The Growing Revenue Gap: From $125B to $600B
Cahn’s latest analysis indicates that even with optimistic revenue projections for tech giants like Google, Microsoft, Apple and Meta, each generating $10 billion annually from AI-related ventures, and additional contributions from companies like Oracle, ByteDance, Alibaba, Tencent, X, and Tesla, the gap has grown fourfold.
This highlights the immense challenge in aligning AI infrastructure investments with actual revenue generation, according to Cahn.
NVIDIA’s announcement of the B100 chip, which offers 2.5 times better performance at only 25% more cost, is expected to drive a final surge in demand for NVIDIA chips. This chip represents a significant cost-performance improvement over the H100, potentially leading to another supply shortage as companies scramble to acquire B100s.
Cahn draws parallels between AI infrastructure build-outs and historical investments in physical infrastructure like railroads.
Unlike physical infrastructure, which often holds intrinsic value and monopolistic pricing power, GPU data centers face intense competition, turning GPU computing into a commoditized service.

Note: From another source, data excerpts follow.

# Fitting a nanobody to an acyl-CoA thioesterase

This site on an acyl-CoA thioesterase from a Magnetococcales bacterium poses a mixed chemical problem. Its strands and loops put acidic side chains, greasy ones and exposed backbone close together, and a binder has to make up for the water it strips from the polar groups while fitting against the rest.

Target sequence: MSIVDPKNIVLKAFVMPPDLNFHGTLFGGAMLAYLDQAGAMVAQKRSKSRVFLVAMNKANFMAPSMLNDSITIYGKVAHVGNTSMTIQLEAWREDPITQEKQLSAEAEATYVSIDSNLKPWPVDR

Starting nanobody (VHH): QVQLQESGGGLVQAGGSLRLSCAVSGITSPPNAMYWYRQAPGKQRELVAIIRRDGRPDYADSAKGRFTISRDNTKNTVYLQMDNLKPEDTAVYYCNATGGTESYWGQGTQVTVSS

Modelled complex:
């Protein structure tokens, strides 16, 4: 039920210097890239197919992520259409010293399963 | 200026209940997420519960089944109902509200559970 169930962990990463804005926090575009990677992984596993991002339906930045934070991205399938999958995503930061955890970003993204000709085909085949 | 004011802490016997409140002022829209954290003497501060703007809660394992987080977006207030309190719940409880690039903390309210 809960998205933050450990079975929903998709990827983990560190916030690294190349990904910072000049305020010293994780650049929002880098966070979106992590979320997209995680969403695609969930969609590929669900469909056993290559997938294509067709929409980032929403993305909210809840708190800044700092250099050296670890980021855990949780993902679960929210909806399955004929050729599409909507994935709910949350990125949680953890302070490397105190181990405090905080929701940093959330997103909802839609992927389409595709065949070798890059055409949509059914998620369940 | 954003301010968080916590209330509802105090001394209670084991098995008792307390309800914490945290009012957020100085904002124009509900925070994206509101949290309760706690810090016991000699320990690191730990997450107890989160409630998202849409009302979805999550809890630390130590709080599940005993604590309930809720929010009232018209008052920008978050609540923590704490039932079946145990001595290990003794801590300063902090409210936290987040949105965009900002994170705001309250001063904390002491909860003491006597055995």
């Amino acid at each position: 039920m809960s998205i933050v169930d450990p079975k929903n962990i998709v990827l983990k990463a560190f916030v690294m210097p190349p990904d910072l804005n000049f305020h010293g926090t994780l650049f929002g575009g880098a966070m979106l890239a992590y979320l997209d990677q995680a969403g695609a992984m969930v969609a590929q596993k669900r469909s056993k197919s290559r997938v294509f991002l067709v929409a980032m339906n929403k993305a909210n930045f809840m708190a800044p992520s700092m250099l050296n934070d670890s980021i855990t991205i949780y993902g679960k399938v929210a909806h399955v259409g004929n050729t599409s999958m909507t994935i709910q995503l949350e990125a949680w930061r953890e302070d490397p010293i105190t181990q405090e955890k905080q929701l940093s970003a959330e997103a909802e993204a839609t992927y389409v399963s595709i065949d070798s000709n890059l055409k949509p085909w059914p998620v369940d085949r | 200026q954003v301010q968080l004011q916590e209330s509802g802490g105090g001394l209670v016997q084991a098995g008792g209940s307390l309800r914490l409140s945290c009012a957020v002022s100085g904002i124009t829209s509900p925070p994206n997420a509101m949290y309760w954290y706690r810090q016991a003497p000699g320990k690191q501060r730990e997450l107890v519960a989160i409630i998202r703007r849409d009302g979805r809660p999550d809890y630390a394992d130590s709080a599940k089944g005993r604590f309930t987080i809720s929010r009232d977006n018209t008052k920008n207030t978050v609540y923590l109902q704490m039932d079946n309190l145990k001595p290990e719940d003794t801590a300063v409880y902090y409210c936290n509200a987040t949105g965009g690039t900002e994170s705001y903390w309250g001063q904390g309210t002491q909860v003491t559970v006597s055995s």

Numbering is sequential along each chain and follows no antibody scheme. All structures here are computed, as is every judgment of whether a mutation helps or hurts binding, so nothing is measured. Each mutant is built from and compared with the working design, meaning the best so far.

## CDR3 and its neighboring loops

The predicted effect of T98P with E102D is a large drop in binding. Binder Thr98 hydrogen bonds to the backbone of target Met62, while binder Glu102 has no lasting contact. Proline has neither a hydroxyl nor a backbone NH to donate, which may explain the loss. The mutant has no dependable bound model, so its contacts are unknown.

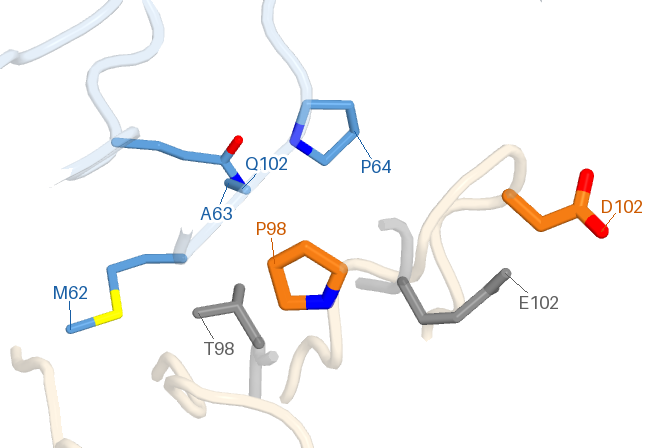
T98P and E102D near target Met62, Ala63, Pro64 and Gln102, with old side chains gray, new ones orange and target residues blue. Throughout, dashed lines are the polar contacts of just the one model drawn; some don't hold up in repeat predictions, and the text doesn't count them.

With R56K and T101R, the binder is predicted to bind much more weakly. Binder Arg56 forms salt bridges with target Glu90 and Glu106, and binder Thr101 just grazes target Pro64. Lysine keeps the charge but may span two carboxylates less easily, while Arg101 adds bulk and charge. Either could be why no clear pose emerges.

This competitive landscape, coupled with the rapid depreciation of semiconductor technology, poses a number of risks, including capital incineration similar to speculative investment frenzies in the past.
He writes: “Even in the case of railroads—and in the case of many new technologies—speculative investment frenzies often lead to high rates of capital incineration. The Engines that Moves Markets is one of the best textbooks on technology investing, and the major takeaway—indeed, focused on railroads—is that a lot of people lose a lot of money during speculative technology waves. It’s hard to pick winners, but much easier to pick losers (canals, in the case of railroads).”

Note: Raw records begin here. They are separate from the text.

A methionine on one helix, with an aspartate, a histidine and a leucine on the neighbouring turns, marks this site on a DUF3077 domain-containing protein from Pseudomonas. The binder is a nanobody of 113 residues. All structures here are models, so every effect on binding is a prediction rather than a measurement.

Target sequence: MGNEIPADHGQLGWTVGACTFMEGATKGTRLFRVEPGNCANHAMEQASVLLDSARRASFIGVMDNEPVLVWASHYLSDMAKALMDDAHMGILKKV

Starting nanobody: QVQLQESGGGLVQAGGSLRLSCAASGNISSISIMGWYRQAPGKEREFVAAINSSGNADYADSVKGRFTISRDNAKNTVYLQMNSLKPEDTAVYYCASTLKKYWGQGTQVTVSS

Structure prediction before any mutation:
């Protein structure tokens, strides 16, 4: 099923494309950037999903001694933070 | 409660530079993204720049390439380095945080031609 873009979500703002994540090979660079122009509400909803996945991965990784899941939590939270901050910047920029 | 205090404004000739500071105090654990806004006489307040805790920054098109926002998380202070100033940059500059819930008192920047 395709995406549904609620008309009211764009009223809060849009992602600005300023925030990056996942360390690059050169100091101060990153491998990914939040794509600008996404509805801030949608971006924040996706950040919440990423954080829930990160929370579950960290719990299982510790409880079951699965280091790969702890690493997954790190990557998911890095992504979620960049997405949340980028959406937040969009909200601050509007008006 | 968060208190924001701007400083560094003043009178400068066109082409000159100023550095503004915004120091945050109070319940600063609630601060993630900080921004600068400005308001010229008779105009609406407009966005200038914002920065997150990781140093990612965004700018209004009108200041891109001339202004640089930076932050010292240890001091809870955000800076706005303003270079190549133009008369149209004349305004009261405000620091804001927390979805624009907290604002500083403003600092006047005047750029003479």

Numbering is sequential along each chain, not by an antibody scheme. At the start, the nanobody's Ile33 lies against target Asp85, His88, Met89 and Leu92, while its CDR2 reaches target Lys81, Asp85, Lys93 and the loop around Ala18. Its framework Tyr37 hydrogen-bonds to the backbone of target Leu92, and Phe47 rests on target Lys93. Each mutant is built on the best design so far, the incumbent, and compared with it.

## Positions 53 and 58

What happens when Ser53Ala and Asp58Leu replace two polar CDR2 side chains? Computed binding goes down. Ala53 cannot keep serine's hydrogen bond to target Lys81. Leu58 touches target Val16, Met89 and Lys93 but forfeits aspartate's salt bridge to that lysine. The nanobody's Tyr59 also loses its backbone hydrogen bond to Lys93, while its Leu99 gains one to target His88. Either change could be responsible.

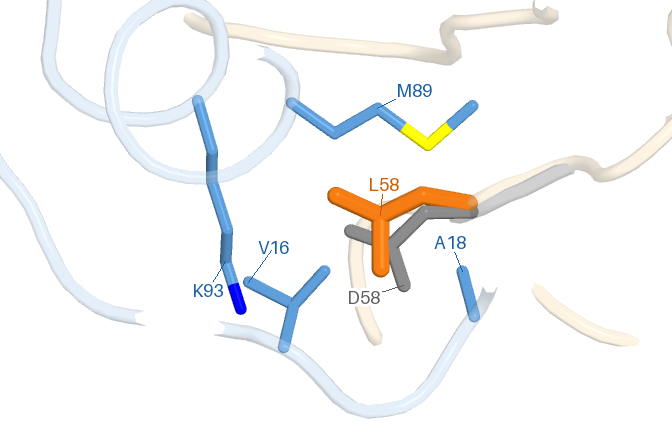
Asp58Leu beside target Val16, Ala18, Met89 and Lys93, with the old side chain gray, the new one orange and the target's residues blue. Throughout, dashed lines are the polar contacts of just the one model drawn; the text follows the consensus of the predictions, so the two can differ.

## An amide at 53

Where Cahn’s Assumptions May Be Wrong
It’s important to note that Cahn has built his argument on solid ground — but it’s still built on several assumptions and rests on predictions that are anything but certain in this dynamic AI-powered era. First, nearly every day we are seeing new AI products and services and market demand for those services could accelerate more rapidly than anticipated, potentially closing the projected $600 billion gap faster than expected. Rapid technological advancements and new, unforeseen revenue streams from innovations in AI applications could also mitigate the gap. Along with that, we might see improvements to AI infrastructure efficiency, an emergence of new business models and favorable regulatory changes — all of which could drive higher-than-expected revenue growth.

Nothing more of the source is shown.